Indications for Inpatient Echocardiograms
CVA/TIA
Per KP Stroke Clinical Practice Reference, “Echocardiography, both Transthoracic Echocardiogram (TTE) and Transesophageal Echocardiogram (TEE), is generally NOT recommended in the routine evaluation of TIA or stroke as the yield for finding a lesion which would alter therapy is very low
TTE (and TEE if TTE is unrevealing) should only be done for:
- Patients with cryptogenic stroke and history of previous cardiac problems / abnormal EKG.
- Young patients (age < 60) without other obvious etiology.”
Atrial Fibrillation/flutter
An echo is indicated for a new diagnosis of atrial fibrillation. This can be done as an outpatient unless there is a significant murmur or if the patient has new congestive heart failure.

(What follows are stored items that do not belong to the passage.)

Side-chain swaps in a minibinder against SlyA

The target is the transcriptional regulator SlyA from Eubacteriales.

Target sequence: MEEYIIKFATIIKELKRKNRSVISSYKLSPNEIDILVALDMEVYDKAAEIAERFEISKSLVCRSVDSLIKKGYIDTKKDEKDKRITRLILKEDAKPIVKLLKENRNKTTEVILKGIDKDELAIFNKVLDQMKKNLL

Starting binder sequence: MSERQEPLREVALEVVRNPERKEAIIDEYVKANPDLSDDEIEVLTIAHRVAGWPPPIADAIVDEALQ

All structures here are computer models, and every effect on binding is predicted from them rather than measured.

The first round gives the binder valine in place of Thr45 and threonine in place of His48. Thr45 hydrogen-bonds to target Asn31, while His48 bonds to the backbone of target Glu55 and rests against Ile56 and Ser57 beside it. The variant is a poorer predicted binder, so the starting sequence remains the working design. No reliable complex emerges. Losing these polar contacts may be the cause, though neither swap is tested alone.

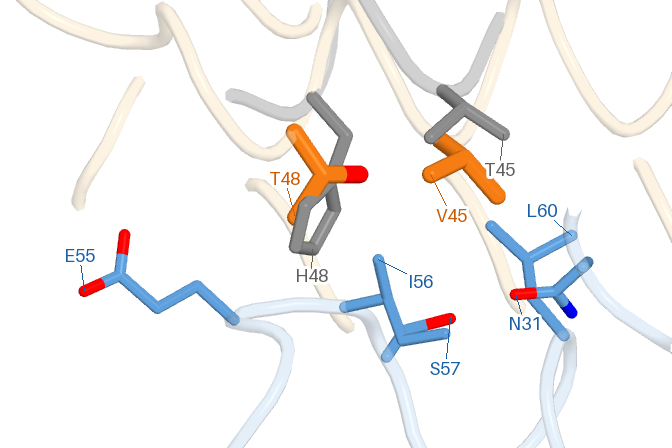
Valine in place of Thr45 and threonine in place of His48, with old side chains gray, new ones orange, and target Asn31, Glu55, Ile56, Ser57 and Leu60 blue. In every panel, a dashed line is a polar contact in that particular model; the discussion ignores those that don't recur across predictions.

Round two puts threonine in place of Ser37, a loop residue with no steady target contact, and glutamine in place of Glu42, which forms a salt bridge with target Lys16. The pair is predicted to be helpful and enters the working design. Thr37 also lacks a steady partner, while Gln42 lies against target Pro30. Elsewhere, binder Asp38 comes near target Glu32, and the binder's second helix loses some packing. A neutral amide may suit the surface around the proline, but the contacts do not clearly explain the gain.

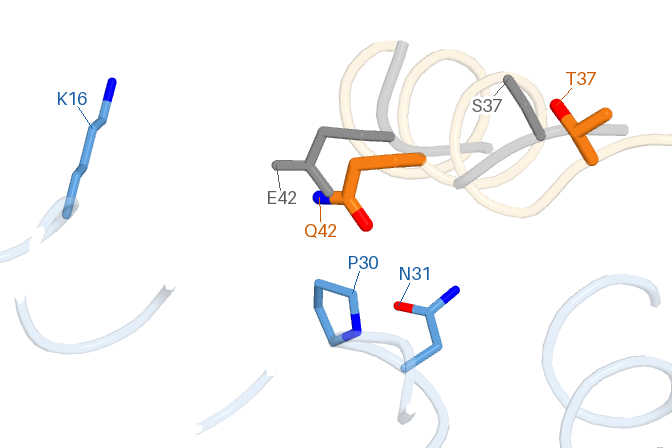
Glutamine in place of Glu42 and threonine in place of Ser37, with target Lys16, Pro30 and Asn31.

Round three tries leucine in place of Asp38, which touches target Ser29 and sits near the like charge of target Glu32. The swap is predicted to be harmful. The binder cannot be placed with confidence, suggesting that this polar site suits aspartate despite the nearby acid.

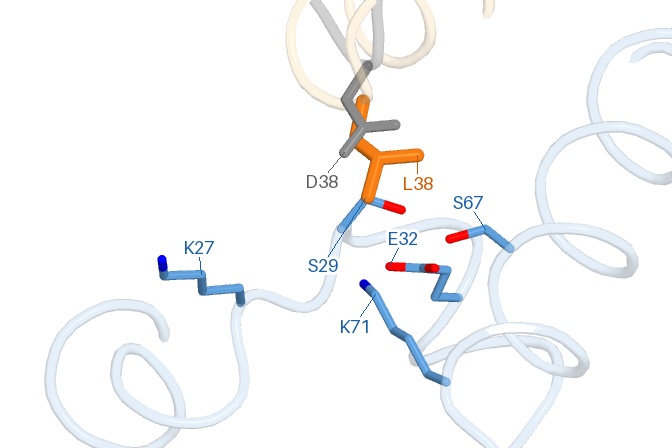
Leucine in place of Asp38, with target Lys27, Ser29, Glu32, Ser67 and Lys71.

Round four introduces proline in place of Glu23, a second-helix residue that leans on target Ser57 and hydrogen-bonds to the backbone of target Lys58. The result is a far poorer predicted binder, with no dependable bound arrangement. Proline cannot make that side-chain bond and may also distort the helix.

If a prior echo exists, then repeating an echo is not necessary unless there is a new murmur or CHF.
Syncope
An inpatient echo should be done if there is a new murmur on exam. Otherwise, this can be done as an outpatient. If a prior echo exists without significant valvular disease (in the past 5 years), then a repeat echo is not needed.
CHF
Inpatient echocardiogram is indicated for patient with a new diagnosis of CHF. If the patient has had a prior echocardiogram documenting HFrEF, inpatient echocardiogram is not needed, and the patient should follow-up with his/her cardiologist. Patients with known HFpEF do not need repeated echocardiograms.
Endocarditis
Echocardiogram is indicated for bacteremia with a microbe known to be a common cause of endocarditis. Echocardiogram is not indicated for transient bacteremia with a pathogen not typically associated with endocarditis.
Insulin:
At first Lantus 0.3 units/kg x 1 (or start home dose insulin) and lispro 0.3 units /kg x 1
Then: Lispro 0.2 units/kg q4h.
Glucose monitored every 2 hours.
Protocol ends when sugars are less than 250. AG monitored to make sure it is decreasing. May still be elevated at the end of the protocol.
Fluids:
LR: 2 L then 500 mL/hr to complete total of 5 L.
D5-1/2NS with or without K: 150 mL/hr
Both fluids will run together. LR will stop when hits total of 5 L or when glucose is <250
D5 continues until 6 hours after last high dose lispro from protocol was given.
If the patient has CHF or renal failure, you will need to adjust these fluids. It is the same type of adjustment you would consider if they were on an insulin gtt.
Electrolyte Replacements:
We can use the K and Mg replacement protocols that the ICU uses. Also consider changing the D5 to including KCl.
End of protocol:
You will get a call from nursing staff that the patient’s glucose is less than 250. At this point, you will need to stop the insulin. Initiate sliding scale qAcHs. Discontinue everything in the protocol except the D5 gtt. If given lantus, start the patient’s long acting insulin 24 hours after lantus was given.
Of note, the AG may be still be elevated, so just because they are off the protocol doesn’t mean they can go home. You will need to follow this until the AG is less than 12.
Who is eligible:
Those with mild to moderate DKA which is defined as pH >=7.0 via ABG or VBG and bicarb >= 10. Someone who is alert or drowsy (not comatose).
Exclusion criteria:
Severe DKA (coma, pH < 7, bicarb < 10)
Anyone who needs ICU for any other reason.
Pregnancy
Patient weighing more than 133 kg (orderset has max 40 units per dose)
Can the patient go to CDA?
No, while the patients typically remain on protocol for 8 hours, it typically takes them just over 24 hours before they AG returns back to normal with patients typically staying another day before discharge. There is no significant time difference between SQ and IV insulin if you are wondering.